通常情况下,今天被最受尊敬的人视为真理的东西,第二天就被证明是错误的。你肯定知道一些例子。17世纪早期,当伽利略提出太阳是太阳系的中心时,他被指控为异端,遭到监禁,并被迫放弃他的错误。当时的“真理”,被每一个名副其实的科学家所接受,就是地球是太阳系的中心。
下面是一些你可能没听说过的“真理”被证明不正确的例子:
•长期以来,外科医生在做手术时戴的橡胶手套上使用滑石粉,然后他们发现它可能是有毒的。所以他们改用淀粉,结果发现它对外科病人也有毒性作用。(5)

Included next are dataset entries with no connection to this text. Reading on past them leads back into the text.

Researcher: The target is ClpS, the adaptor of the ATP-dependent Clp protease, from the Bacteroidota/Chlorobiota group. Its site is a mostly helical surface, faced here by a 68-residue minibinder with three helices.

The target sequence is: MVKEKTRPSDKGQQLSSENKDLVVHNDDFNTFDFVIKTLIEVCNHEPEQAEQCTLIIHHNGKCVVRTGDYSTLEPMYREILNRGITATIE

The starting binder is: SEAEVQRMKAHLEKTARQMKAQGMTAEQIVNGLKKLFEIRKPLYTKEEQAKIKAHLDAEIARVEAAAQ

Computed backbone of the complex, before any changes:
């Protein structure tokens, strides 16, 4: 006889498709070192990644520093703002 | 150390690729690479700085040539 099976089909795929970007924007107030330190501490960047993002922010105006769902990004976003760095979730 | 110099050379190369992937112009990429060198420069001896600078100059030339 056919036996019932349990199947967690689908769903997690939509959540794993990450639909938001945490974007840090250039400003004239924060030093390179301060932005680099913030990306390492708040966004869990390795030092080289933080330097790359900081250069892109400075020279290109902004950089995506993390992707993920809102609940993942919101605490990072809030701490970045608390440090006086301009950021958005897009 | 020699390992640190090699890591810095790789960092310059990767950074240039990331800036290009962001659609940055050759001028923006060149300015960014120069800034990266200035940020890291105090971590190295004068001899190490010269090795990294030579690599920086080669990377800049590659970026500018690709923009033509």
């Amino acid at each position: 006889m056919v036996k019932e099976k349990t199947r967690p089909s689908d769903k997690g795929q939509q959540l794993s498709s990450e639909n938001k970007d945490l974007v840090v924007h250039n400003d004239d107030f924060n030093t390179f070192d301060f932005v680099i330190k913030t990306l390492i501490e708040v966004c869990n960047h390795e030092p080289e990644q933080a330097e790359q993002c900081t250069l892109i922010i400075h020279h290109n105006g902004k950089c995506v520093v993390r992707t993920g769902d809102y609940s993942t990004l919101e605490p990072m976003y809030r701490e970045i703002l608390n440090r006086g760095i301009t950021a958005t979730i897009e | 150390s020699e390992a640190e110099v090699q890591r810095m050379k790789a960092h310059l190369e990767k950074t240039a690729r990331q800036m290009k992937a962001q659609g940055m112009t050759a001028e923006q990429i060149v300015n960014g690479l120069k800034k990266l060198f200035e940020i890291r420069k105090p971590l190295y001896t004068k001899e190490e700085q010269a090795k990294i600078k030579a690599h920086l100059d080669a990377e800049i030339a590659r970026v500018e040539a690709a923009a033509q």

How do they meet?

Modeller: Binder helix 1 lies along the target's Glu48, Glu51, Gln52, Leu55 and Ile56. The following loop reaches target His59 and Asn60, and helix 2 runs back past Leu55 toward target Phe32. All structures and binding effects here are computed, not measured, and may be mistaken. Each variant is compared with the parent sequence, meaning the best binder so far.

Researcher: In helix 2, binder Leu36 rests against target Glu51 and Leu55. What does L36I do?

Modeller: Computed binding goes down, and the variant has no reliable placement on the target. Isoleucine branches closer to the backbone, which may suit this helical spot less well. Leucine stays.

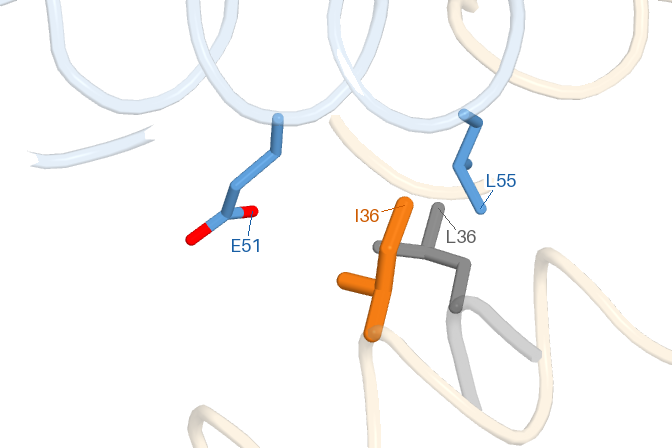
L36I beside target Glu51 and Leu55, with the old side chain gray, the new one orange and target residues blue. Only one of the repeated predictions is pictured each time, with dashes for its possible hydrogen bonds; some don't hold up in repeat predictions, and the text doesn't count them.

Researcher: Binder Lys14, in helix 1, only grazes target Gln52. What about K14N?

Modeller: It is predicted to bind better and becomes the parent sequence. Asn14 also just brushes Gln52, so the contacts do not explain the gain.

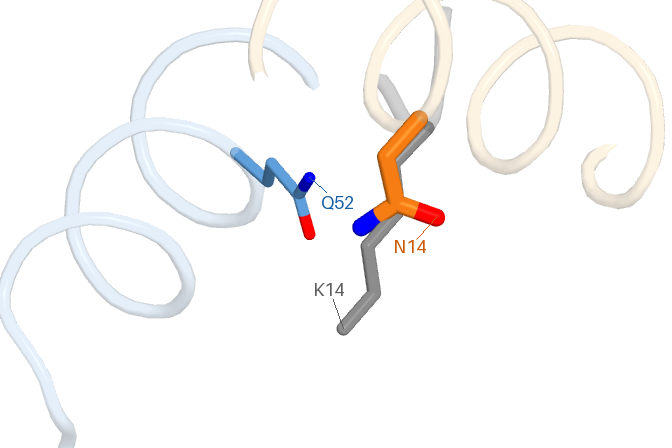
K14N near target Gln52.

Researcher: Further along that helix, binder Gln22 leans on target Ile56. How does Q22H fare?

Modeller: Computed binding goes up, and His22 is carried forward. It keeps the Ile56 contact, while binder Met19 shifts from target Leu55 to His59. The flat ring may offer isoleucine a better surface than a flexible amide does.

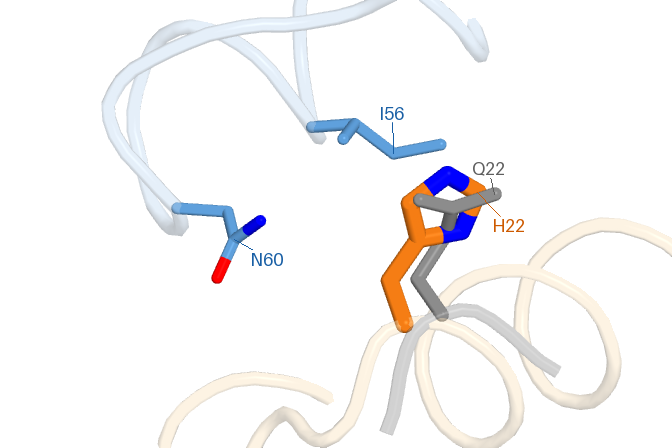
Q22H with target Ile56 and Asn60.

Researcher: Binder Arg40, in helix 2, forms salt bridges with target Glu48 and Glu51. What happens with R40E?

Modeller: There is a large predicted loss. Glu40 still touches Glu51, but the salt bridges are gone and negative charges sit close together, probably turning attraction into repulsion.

•电影权威人士确信,他们对已故查理•卓别林(Charlie Chaplin)的所有电影都很熟悉。然后,在1982年,一部以前不为人知的电影在英国银幕档案库里被发现。(6)
•数百年来,历史学家一直认为,尽管庞贝人在公元79年的维苏威火山(Mount Vesuvius)爆发中被困,但邻近的赫库兰尼姆(Herculaneum)人却逃脱了。随后,在火山灰下发现了80具尸体(还有数百具),这表明赫库兰尼姆的许多尸体也被困。(7)
•你的祖父母可能知道我们的太阳系有八颗行星。自从1930年冥王星被发现以来,你和你的父母就知道冥王星有九个。然后,加州大学的约瑟夫·l·布雷迪(Joseph L. Brady)提出,可能会有10个。(8)但是最近冥王星被从名单上除名了。
•医生使用吗啡作为止痛药多年后,发现它会上瘾。研究开始寻找一种不会上瘾的替代品。找到了什么来代替它?海洛因! (9)
5.有关这一复杂问题的非常清晰的讨论,见莫蒂默·j·阿德勒,《智力:精神高于物质》(纽约:麦克米伦出版社,1990年)。
6.威廉·巴雷特,《从笛卡尔到计算机的灵魂之死》(花园城,纽约):《双日》(Doubleday, 1986),第10、53、75页。
7.约翰·杜威,《我们如何思考》(纽约:希思出版社,1933年),第4页。
8.杜威,《我们如何思考》,第88-90页。
9.“想像的生物学基础”,《科学月刊》,一九四六年六月,页477。